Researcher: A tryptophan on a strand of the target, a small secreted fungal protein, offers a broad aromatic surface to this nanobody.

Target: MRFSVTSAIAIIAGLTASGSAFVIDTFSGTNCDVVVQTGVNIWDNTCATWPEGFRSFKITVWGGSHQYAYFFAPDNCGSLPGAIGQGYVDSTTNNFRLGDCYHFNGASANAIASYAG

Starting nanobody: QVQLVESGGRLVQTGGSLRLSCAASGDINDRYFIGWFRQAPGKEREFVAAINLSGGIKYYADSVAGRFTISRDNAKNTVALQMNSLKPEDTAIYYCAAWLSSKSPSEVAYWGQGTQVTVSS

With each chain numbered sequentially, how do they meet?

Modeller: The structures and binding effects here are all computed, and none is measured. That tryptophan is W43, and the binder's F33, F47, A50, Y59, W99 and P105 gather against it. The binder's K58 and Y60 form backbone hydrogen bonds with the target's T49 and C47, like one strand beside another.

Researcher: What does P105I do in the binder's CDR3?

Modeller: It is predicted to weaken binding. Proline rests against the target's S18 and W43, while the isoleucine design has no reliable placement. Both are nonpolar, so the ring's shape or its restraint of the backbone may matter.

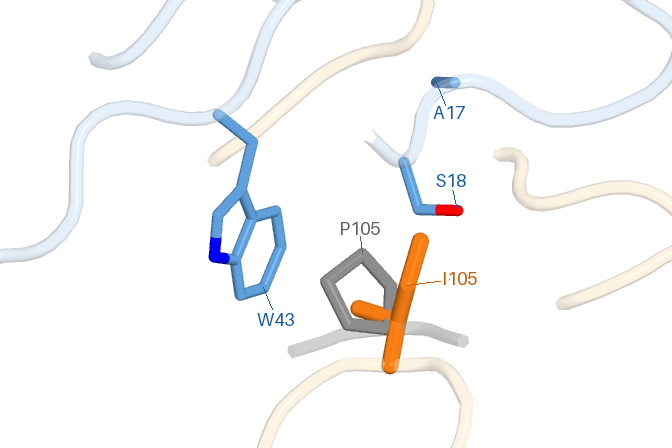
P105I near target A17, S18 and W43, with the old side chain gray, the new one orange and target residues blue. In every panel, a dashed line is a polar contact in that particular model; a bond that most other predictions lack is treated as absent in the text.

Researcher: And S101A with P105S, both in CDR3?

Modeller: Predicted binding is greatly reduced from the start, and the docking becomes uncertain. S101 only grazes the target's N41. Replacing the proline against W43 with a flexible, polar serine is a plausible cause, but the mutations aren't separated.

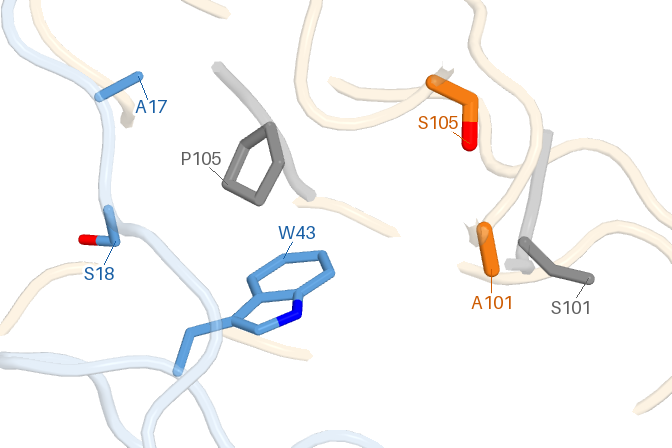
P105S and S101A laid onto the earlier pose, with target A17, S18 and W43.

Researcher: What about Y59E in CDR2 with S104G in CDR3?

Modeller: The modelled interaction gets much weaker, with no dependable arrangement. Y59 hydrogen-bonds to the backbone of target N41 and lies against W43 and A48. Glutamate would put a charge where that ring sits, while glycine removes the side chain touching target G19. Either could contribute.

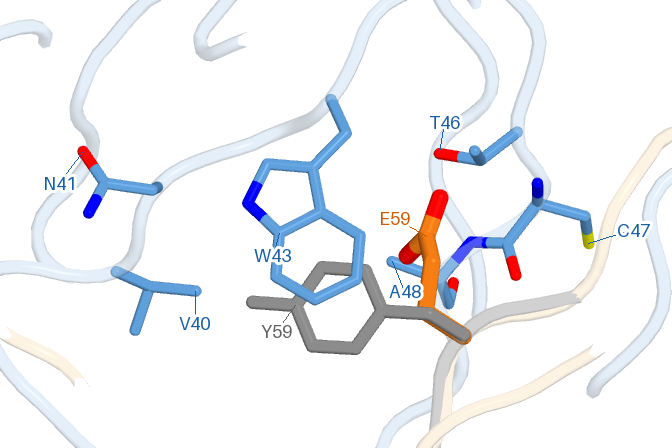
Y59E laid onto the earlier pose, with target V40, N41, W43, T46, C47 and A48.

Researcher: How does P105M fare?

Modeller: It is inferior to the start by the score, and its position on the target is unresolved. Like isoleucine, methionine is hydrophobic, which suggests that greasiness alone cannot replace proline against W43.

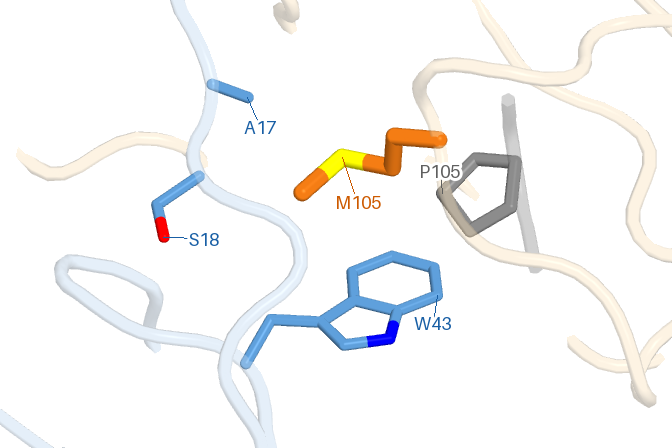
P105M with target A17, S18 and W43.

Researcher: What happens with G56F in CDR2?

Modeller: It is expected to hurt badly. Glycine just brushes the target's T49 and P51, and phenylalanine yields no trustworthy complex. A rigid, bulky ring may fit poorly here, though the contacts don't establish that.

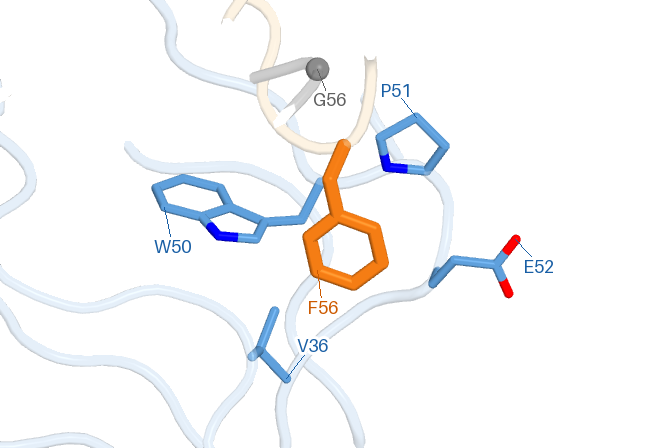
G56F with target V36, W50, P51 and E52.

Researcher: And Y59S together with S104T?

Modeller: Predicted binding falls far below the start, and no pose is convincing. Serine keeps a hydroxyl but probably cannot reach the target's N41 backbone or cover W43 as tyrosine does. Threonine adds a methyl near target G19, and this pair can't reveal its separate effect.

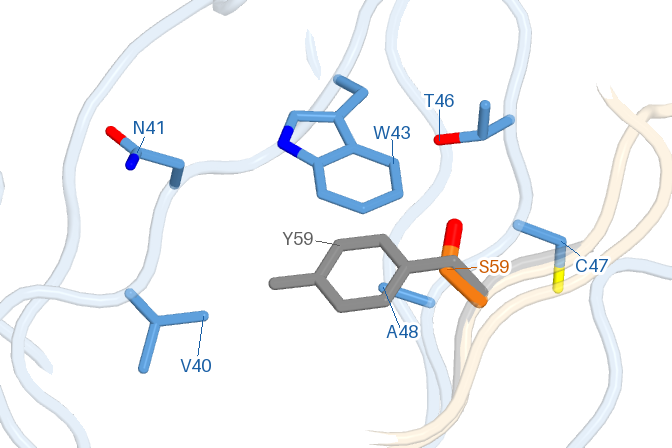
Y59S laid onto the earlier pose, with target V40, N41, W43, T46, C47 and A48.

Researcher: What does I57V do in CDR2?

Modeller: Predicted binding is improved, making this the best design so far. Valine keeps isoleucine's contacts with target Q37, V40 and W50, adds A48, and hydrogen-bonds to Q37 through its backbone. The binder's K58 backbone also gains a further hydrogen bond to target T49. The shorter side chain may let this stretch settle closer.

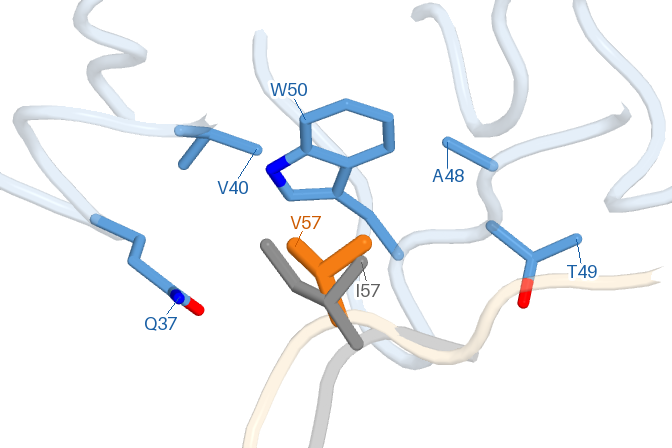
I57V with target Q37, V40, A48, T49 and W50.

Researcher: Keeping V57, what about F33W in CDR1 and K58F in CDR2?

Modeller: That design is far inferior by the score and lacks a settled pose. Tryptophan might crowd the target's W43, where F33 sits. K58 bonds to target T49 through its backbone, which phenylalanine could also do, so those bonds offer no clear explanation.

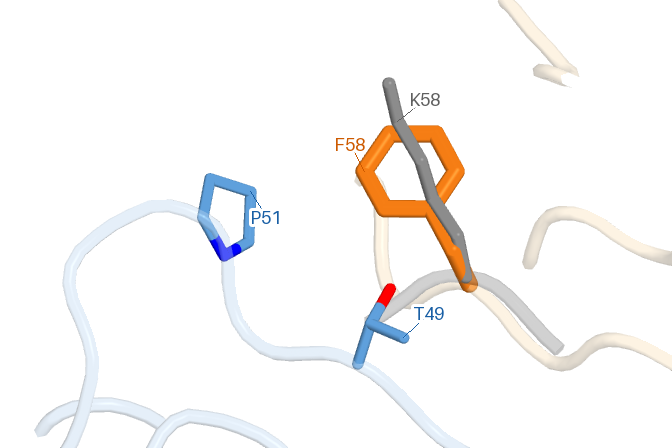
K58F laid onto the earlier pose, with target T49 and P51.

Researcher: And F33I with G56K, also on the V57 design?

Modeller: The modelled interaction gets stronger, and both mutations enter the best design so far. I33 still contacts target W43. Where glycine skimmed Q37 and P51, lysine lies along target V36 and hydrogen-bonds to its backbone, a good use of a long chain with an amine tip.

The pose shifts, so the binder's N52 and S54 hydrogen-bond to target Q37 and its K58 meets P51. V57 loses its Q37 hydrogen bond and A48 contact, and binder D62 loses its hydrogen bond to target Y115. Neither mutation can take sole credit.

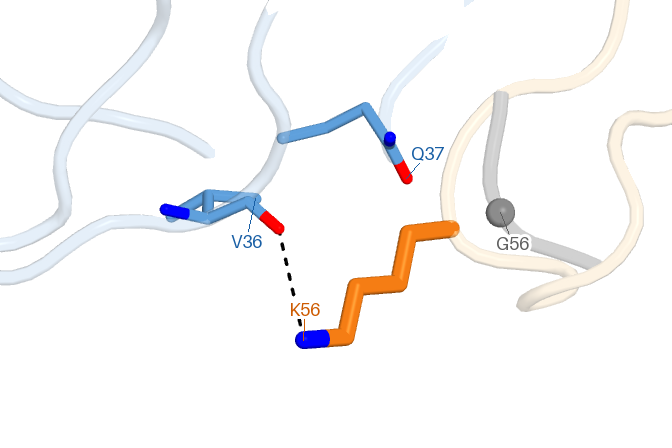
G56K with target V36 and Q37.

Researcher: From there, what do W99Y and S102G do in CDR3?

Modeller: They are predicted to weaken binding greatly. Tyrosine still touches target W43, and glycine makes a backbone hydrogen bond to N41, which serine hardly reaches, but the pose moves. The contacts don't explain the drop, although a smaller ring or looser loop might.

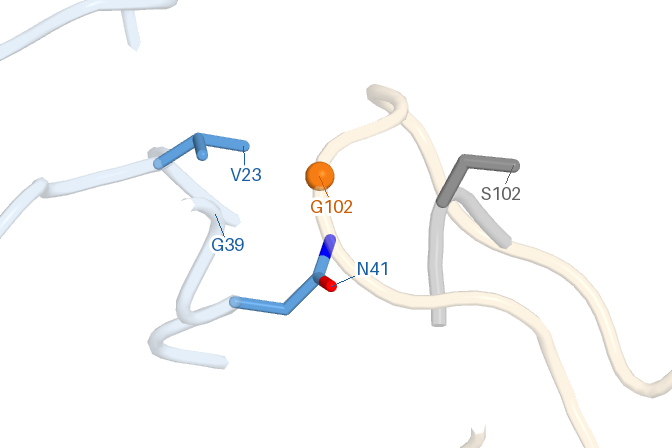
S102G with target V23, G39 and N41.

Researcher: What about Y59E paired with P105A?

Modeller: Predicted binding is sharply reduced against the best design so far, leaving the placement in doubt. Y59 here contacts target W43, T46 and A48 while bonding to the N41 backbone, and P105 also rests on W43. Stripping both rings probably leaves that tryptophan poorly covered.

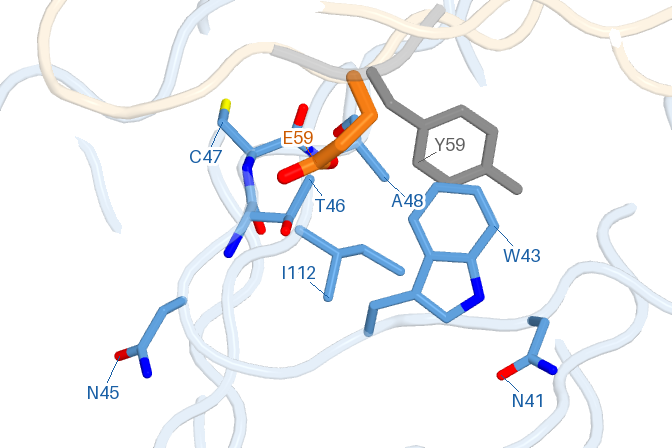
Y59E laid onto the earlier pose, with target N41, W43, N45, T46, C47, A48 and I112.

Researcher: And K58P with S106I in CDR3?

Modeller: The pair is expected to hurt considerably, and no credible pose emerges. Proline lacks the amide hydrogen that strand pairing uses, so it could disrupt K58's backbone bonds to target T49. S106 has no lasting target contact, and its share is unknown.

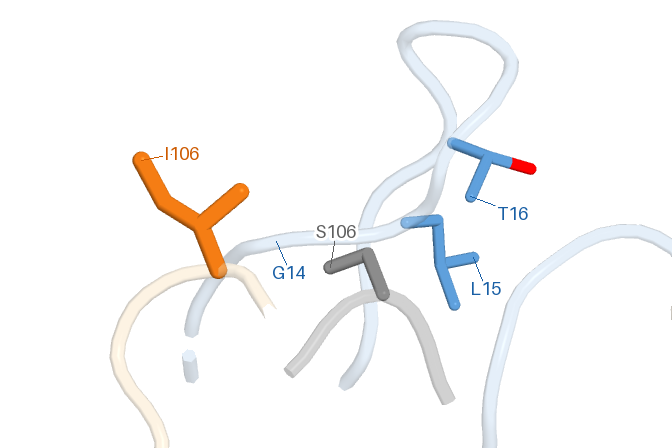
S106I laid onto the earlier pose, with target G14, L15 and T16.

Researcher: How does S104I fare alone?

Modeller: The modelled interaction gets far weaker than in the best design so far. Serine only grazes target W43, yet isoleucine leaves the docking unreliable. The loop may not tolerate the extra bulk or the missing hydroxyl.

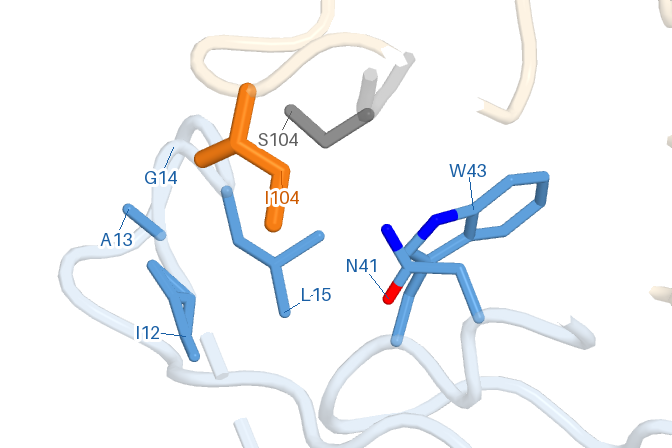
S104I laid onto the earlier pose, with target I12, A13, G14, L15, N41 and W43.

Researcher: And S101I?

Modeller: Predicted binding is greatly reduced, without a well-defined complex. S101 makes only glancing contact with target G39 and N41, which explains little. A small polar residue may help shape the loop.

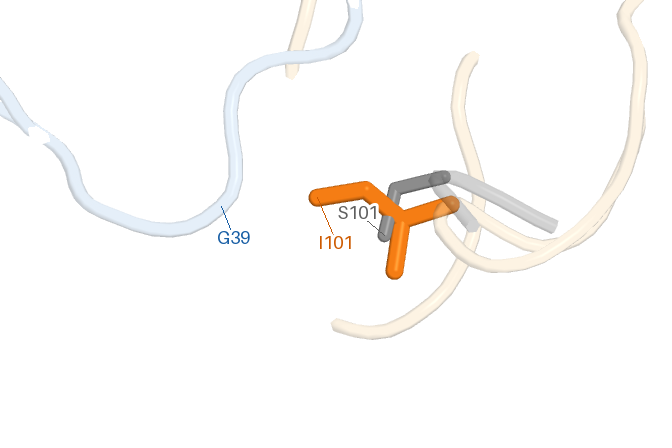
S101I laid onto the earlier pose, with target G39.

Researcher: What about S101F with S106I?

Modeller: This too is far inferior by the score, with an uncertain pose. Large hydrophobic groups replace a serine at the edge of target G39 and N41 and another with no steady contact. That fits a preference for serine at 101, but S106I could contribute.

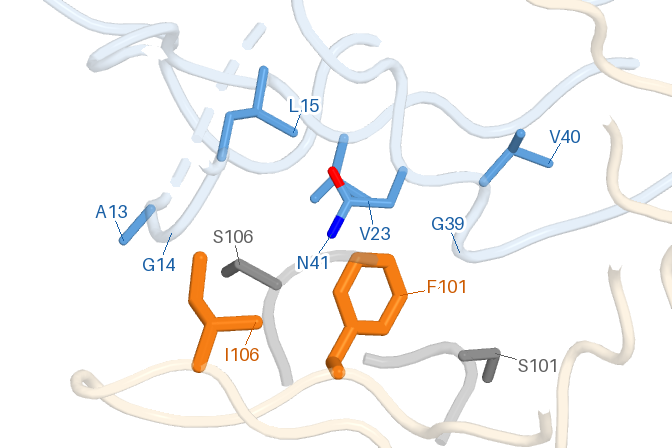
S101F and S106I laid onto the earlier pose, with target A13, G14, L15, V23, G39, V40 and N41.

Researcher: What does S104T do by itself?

§ **PROBLEM TO SOLVE**: Since only part of the listing is wanted, copy exactly the lines from the one holding "With each chain" to the one holding "Modeller: It is predicted", both included.

§ **THE ANSWER**:
With each chain numbered sequentially, how do they meet?

Modeller: The structures and binding effects here are all computed, and none is measured. That tryptophan is W43, and the binder's F33, F47, A50, Y59, W99 and P105 gather against it. The binder's K58 and Y60 form backbone hydrogen bonds with the target's T49 and C47, like one strand beside another.

Researcher: What does P105I do in the binder's CDR3?

Modeller: It is predicted to weaken binding. Proline rests against the target's S18 and W43, while the isoleucine design has no reliable placement. Both are nonpolar, so the ring's shape or its restraint of the backbone may matter.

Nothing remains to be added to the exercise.